The fan-led review of football governance recommended that “given the many, but interconnected, issues affecting a significant future for women’s football that need to be addressed and successfully resolved… women’s football should be treated with parity and receive their own specific review. He stated that “there is great potential for the game to grow further, but for this to become a reality, serious investment is needed in women’s football, in its finances, in its infrastructure and in the administration of the game.” The Government’s full response can be found here.
The Government’s Sports Survival Package has provided millions of pounds to protect the future of women’s football, netball, rugby, badminton and basketball over the course of the pandemic. This is in addition to sports clubs and bodies benefiting from the multi-million dollar package of government support that has been made available to the sector. See more details on women’s football here and here.
The Government contributed 4.6 million pounds sterling for the celebration of EURO 2022.
Further details on the implementation of reforms to ensure the long-term sustainability of men’s football will be published in due course through a white paper.

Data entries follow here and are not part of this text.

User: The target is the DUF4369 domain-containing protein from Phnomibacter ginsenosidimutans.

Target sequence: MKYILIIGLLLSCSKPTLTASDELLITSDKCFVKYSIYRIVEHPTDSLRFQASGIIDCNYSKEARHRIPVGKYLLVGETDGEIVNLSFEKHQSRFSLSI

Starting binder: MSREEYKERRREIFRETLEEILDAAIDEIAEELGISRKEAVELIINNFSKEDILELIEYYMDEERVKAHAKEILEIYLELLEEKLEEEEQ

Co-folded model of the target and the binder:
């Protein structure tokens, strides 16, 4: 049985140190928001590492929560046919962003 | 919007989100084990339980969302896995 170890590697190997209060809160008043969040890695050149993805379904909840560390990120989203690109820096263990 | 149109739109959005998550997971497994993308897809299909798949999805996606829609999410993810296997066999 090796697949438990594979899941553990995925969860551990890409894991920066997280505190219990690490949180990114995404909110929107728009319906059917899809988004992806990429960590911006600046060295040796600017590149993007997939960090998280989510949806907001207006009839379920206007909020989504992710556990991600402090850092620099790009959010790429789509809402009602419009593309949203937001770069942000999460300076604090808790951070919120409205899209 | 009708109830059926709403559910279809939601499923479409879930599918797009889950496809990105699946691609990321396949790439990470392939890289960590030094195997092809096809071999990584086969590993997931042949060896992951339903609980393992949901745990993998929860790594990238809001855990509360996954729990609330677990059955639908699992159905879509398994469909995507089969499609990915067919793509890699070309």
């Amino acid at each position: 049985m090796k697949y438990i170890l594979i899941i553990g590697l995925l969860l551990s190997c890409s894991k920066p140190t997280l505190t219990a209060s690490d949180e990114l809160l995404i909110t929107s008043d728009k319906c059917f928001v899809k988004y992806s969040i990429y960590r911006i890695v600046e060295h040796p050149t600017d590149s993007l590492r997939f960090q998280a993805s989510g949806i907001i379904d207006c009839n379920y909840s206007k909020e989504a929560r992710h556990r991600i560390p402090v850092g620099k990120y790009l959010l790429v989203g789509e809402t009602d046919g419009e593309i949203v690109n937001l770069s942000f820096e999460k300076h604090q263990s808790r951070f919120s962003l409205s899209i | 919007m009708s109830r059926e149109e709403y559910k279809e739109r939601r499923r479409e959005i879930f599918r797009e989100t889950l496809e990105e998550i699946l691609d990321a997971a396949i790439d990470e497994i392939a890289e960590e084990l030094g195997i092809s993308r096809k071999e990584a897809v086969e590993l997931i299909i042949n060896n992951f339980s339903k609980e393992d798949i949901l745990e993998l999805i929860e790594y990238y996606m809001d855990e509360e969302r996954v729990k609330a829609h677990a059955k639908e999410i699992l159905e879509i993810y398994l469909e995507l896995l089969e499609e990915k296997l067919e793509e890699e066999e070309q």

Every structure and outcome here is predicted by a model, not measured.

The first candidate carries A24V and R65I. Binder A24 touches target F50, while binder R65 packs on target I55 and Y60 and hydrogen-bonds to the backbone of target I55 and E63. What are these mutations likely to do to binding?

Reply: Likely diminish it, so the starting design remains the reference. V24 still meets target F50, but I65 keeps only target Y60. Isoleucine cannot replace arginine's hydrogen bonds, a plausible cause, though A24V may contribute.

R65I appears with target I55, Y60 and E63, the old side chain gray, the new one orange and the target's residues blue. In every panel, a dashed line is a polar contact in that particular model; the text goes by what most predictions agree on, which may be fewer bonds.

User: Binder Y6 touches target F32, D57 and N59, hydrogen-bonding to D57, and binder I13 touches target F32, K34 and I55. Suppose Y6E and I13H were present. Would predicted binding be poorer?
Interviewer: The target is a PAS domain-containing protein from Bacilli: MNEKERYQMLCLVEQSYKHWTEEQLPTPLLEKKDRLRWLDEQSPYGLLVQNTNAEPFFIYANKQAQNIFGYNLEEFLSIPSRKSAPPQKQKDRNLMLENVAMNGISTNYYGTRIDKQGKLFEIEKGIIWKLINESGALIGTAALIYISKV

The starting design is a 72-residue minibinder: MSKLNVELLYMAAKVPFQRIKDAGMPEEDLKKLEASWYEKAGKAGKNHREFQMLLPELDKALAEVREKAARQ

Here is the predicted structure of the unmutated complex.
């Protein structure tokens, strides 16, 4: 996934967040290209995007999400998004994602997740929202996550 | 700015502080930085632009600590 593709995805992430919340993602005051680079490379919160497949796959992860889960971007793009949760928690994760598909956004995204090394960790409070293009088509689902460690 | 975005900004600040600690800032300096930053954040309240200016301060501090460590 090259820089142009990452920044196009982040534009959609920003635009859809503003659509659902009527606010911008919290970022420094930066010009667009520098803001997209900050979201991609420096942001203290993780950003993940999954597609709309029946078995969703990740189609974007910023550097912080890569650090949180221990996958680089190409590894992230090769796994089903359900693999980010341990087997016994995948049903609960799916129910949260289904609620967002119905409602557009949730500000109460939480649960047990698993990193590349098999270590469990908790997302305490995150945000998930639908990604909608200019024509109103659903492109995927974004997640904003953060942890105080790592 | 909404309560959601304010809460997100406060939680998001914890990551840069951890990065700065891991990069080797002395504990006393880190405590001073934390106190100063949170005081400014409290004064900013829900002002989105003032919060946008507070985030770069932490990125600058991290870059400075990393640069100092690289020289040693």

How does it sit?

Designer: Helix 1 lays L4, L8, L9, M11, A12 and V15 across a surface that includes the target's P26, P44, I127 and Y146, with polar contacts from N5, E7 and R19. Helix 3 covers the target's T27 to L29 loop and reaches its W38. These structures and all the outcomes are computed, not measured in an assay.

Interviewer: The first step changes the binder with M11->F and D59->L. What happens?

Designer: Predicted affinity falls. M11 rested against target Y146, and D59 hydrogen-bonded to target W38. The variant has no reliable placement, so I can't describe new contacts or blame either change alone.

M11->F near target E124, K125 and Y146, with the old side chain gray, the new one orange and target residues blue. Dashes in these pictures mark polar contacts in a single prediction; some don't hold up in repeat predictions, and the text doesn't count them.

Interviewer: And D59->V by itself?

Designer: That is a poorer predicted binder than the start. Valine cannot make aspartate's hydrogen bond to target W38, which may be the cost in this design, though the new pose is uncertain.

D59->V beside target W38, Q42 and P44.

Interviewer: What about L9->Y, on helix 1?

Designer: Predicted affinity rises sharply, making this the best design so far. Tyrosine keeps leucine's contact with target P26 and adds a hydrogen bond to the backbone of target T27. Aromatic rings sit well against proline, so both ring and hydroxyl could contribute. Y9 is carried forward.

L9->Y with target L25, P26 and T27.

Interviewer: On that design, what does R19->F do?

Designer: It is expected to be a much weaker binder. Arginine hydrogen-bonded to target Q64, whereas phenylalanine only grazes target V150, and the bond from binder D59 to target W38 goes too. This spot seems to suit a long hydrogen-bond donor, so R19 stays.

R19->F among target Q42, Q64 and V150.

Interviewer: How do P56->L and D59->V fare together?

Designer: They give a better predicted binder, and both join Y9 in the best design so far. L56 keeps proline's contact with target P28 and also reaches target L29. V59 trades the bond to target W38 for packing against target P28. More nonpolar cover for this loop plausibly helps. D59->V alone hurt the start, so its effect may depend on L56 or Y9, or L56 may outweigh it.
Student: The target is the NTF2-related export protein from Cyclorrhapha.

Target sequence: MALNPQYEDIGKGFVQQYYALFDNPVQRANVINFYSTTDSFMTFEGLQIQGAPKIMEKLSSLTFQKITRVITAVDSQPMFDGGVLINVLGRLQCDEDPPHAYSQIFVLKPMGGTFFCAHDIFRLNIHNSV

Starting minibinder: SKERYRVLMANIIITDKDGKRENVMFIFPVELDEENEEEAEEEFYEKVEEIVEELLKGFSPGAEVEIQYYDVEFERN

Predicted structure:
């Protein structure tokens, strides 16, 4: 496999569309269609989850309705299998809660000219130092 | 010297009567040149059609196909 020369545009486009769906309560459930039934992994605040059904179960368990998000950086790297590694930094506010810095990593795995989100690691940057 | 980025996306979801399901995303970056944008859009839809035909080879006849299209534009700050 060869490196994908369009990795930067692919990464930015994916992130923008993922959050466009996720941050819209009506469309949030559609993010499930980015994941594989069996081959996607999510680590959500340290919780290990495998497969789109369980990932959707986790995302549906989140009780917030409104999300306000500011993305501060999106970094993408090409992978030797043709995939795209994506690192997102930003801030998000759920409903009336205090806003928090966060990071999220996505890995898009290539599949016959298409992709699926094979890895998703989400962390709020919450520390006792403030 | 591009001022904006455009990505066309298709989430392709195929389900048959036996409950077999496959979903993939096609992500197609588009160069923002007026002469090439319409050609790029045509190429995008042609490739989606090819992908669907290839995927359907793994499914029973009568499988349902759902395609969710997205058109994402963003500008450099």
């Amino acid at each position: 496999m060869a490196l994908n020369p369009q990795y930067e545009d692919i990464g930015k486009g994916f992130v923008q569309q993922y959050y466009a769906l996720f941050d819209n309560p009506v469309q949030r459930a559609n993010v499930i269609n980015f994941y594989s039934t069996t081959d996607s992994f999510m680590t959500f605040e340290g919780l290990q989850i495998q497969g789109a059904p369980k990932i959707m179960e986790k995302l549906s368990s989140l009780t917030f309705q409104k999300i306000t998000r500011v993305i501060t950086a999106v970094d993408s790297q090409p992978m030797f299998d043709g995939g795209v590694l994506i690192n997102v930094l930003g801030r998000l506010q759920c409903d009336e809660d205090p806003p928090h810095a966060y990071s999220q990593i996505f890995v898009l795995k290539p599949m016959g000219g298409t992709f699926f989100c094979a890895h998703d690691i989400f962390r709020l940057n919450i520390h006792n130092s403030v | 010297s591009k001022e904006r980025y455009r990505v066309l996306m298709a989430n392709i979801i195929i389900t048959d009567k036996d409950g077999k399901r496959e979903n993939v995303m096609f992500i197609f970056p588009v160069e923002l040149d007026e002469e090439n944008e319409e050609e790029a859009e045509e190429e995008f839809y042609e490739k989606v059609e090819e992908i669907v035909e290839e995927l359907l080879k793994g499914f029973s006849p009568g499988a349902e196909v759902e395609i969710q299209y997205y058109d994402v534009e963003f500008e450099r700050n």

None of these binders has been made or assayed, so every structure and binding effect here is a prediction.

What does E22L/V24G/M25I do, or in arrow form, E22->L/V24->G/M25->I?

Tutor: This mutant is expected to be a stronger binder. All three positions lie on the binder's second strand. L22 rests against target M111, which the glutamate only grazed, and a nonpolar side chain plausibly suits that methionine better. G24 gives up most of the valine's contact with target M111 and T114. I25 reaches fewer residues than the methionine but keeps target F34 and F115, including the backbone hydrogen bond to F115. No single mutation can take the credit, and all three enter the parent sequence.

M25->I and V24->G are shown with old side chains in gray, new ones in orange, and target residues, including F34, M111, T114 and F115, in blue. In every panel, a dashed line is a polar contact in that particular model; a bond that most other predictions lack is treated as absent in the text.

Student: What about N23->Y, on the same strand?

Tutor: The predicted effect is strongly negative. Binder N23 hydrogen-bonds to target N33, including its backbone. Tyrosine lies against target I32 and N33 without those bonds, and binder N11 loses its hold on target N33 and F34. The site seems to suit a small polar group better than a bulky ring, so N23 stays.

The European Women’s Championship was one of several high-profile sporting events to be held in the UK in the coming months that will put women’s sport center stage. The Birmingham 2022 Commonwealth Games were the first major multi-sport event in history to feature more women’s medal events than men’s. The second edition of The Hundred is now underway (after the first was the most watched women’s sports competition on TV in 2021), and the World Gymnastics Championships in Liverpool and the Rugby League World Cup in October and November (where the men’s, women’s and wheelchair events will be played simultaneously) will take place later this year, further boosting the UK’s credentials as the destination of choice for the world’s major sporting events.